Hematological parameters, including red blood cells (RBCs), platelets (PLTs), white blood cells (WBCs), and hemoglobin (HGB) content, in blood samples collected from different groups of mice were analyzed, respectively. Meanwhile, biochemical parameters in the corresponding plasma samples, including alanine aminotransferase (ALT), aspartate aminotransferase (AST), creatinine (CRE), blood urea nitrogen (BUN), total cholesterol (TC), triglyceride (TG), low-density lipoprotein cholesterol (LDL-C), and high-density lipoprotein cholesterol (HDL-C), were also evaluated accordingly. In addition, the major organs of mice, including heart, liver, spleen, lung, and kidney, were harvested and fixed with 4% paraformaldehyde for H&E staining.

Evaluation of the in vivo anti-atherosclerotic effect of VHPK-PLGA@COLQuantitative analysis of the atherosclerotic plaques

Digital images of the aortic arch were obtained after the aortas were dissected from the mice. The plaque shape, size, and distribution throughout the entire aorta were observed intuitively with gross pathological specimens. The whole aorta was longitudinally opened and stained with ORO, and photos of the stained aortas were quantitatively analyzed by ImageJ to evaluate the therapeutic efficacy of the different formulations.

Assessment of the stability of atherosclerotic plaques

To assess stability of the atherosclerotic plaques, sections of the aortic sinus were stained with H&E and ORO and incubated with antibodies, including anti-CD68 and anti-matrix metalloproteinase-9 (MMP-9), respectively, for immunofluorescence analysis. Then, the sections were visualized using CLSM. Furthermore, quantitative analysis of atherosclerotic plaques or the positive area was determined by ImageJ.

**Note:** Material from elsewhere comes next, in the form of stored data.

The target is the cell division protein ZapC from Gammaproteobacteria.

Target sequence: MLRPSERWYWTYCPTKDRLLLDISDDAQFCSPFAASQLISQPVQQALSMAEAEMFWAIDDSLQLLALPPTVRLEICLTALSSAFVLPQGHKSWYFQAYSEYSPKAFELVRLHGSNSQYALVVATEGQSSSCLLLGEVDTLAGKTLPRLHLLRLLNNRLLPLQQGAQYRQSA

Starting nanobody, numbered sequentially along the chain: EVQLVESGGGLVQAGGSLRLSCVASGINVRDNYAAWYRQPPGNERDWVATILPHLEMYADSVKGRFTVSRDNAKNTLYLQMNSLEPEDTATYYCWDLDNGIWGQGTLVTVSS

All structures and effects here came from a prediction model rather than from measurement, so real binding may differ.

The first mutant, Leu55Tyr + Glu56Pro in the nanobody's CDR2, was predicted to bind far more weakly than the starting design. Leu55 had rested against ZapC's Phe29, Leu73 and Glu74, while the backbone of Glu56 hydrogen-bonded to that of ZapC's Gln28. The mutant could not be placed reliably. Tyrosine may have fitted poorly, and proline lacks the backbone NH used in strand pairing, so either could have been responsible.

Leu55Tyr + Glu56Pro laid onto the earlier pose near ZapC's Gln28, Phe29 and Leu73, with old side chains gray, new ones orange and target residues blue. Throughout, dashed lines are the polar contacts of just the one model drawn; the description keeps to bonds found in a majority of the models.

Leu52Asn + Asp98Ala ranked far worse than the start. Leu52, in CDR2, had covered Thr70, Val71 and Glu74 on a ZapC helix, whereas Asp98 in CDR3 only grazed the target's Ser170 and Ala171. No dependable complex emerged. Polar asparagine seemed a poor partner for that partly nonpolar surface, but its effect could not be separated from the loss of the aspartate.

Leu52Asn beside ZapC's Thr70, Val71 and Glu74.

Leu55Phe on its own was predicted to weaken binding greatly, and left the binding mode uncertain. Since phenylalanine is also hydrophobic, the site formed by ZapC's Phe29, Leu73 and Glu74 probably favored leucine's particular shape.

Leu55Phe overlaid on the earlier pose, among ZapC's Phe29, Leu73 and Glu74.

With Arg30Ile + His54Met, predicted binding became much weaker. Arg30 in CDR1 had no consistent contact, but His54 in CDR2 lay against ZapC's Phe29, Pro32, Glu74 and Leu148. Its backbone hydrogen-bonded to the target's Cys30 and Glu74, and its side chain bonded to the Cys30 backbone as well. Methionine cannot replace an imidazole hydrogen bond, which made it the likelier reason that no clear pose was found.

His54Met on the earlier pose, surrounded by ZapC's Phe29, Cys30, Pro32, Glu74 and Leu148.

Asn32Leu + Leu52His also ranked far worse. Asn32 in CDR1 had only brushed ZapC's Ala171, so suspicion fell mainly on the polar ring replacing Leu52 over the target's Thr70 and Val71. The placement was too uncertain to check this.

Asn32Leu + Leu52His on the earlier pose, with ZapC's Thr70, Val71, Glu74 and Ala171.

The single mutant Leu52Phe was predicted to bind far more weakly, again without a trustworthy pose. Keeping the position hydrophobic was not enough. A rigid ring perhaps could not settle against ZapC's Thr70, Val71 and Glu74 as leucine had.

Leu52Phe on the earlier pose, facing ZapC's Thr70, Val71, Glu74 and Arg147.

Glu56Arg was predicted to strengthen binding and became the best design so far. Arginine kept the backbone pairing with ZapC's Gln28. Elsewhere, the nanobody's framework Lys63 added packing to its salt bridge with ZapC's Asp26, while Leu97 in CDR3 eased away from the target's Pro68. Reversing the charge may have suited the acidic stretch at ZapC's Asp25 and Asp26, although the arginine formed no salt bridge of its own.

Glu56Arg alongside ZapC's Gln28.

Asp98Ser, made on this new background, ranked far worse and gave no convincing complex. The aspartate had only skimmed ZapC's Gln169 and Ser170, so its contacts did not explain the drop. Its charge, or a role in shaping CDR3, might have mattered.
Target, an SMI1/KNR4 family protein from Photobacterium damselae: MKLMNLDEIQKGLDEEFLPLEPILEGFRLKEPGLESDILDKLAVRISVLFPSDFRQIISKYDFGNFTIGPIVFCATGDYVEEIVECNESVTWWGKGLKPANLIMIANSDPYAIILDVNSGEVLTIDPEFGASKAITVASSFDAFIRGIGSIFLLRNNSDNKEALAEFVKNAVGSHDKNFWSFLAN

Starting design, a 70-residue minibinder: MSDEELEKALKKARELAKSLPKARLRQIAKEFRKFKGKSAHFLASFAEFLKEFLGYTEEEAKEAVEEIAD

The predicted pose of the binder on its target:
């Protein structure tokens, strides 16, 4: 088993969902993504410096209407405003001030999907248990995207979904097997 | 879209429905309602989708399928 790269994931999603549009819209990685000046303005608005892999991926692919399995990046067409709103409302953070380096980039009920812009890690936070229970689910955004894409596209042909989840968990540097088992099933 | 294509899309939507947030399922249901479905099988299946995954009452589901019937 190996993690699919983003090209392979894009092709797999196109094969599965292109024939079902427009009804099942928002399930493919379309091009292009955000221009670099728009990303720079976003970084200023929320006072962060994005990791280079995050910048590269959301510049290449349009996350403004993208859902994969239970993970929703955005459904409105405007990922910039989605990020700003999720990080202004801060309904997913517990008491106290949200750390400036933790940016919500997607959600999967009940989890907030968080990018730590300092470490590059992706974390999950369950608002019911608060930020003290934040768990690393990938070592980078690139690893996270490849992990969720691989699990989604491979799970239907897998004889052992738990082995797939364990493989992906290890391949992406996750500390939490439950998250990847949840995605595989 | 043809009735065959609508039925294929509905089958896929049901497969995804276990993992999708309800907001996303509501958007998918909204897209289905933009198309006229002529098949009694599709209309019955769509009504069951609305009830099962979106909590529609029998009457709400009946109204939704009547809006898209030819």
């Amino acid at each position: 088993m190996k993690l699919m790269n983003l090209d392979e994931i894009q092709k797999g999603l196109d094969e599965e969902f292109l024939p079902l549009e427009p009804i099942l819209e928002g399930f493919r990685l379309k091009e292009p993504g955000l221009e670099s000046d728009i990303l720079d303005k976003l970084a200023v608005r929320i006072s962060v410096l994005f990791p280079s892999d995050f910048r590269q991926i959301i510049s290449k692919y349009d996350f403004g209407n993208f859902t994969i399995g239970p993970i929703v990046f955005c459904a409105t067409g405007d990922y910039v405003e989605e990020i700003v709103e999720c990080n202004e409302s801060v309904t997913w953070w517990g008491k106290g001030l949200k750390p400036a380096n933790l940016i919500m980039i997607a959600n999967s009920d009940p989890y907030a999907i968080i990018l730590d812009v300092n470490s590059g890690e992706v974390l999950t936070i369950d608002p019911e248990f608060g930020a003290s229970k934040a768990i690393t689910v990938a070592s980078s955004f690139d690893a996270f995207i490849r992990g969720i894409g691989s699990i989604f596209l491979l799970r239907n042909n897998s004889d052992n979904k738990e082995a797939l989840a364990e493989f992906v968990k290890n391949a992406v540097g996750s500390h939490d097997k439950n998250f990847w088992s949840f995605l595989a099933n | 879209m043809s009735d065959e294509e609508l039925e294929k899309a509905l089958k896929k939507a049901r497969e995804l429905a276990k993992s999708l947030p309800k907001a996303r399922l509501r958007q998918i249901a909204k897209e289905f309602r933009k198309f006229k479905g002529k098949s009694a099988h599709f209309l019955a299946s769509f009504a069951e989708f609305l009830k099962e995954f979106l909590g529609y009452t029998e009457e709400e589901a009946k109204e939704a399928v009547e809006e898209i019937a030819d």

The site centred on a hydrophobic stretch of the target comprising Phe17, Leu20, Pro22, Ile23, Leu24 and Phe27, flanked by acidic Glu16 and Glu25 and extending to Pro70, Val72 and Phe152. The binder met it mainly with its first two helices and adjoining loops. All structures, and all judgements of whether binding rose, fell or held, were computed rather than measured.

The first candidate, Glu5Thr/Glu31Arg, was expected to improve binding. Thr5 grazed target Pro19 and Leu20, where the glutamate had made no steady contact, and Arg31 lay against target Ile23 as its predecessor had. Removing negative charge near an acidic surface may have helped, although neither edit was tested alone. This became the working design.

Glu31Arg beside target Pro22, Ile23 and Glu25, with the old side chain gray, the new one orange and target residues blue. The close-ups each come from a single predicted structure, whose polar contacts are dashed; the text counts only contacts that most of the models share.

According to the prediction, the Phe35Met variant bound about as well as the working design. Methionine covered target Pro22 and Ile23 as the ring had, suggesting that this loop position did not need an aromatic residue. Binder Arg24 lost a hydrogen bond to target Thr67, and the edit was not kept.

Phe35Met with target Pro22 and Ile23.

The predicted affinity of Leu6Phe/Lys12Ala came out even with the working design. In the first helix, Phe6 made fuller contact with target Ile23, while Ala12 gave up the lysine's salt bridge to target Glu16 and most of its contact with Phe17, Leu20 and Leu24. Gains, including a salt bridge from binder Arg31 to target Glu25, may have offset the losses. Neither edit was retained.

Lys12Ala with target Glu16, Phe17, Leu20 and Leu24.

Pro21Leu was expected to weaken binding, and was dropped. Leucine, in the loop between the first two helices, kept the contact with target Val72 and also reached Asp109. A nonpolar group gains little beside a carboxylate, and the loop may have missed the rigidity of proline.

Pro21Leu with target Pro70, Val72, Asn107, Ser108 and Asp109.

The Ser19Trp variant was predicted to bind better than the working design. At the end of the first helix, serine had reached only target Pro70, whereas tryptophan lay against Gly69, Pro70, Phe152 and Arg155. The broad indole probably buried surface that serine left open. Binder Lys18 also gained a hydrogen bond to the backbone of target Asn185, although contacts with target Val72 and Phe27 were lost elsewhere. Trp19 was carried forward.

Quantification of inflammatory cytokines in plasma

The levels of TNF-α, IL-1β, IL-18, and CRP in the plasma of mice were analyzed and quantified using commercial ELISA kits according to the manufacturer’s instructions.

Western blot

Total proteins were extracted from entire aortas dissected from different groups of mice. The protein concentration was determined using BCA assay. Equivalent amounts of denatured protein samples were separated by 12% SDS‒PAGE, transferred to PVDF membranes (Bio-Rad Laboratories, Hercules, CA, USA), and blocked with 5% bovine serum albumin (BSA) for 1 h at room temperature. The membranes were then incubated overnight at 4 °C with primary antibodies against NF-κB p65, NLRP3, caspase-1, IL-1β, IL-18, α-Tubulin, and GAPDH, followed by incubation with HRP-conjugated secondary antibodies for 1 h at room temperature. The blot signals were visualized by enhanced chemiluminescent (ECL) reagents and detected through a Bio-Rad imaging system (Bio-Rad, USA). The expression level of the target proteins was semi-quantified by measuring the relative gray value of each target protein band with the corresponding GAPDH or α-Tubulin as internal control for the normalization of data.

Statistical analysis

All statistical analysis were performed using GraphPad Prism (version 8.02). One-way analysis of variance (ANOVA) was performed for multiple comparisons. All data are displayed as the mean ± SD and P values < 0.05 were considered statistically significant.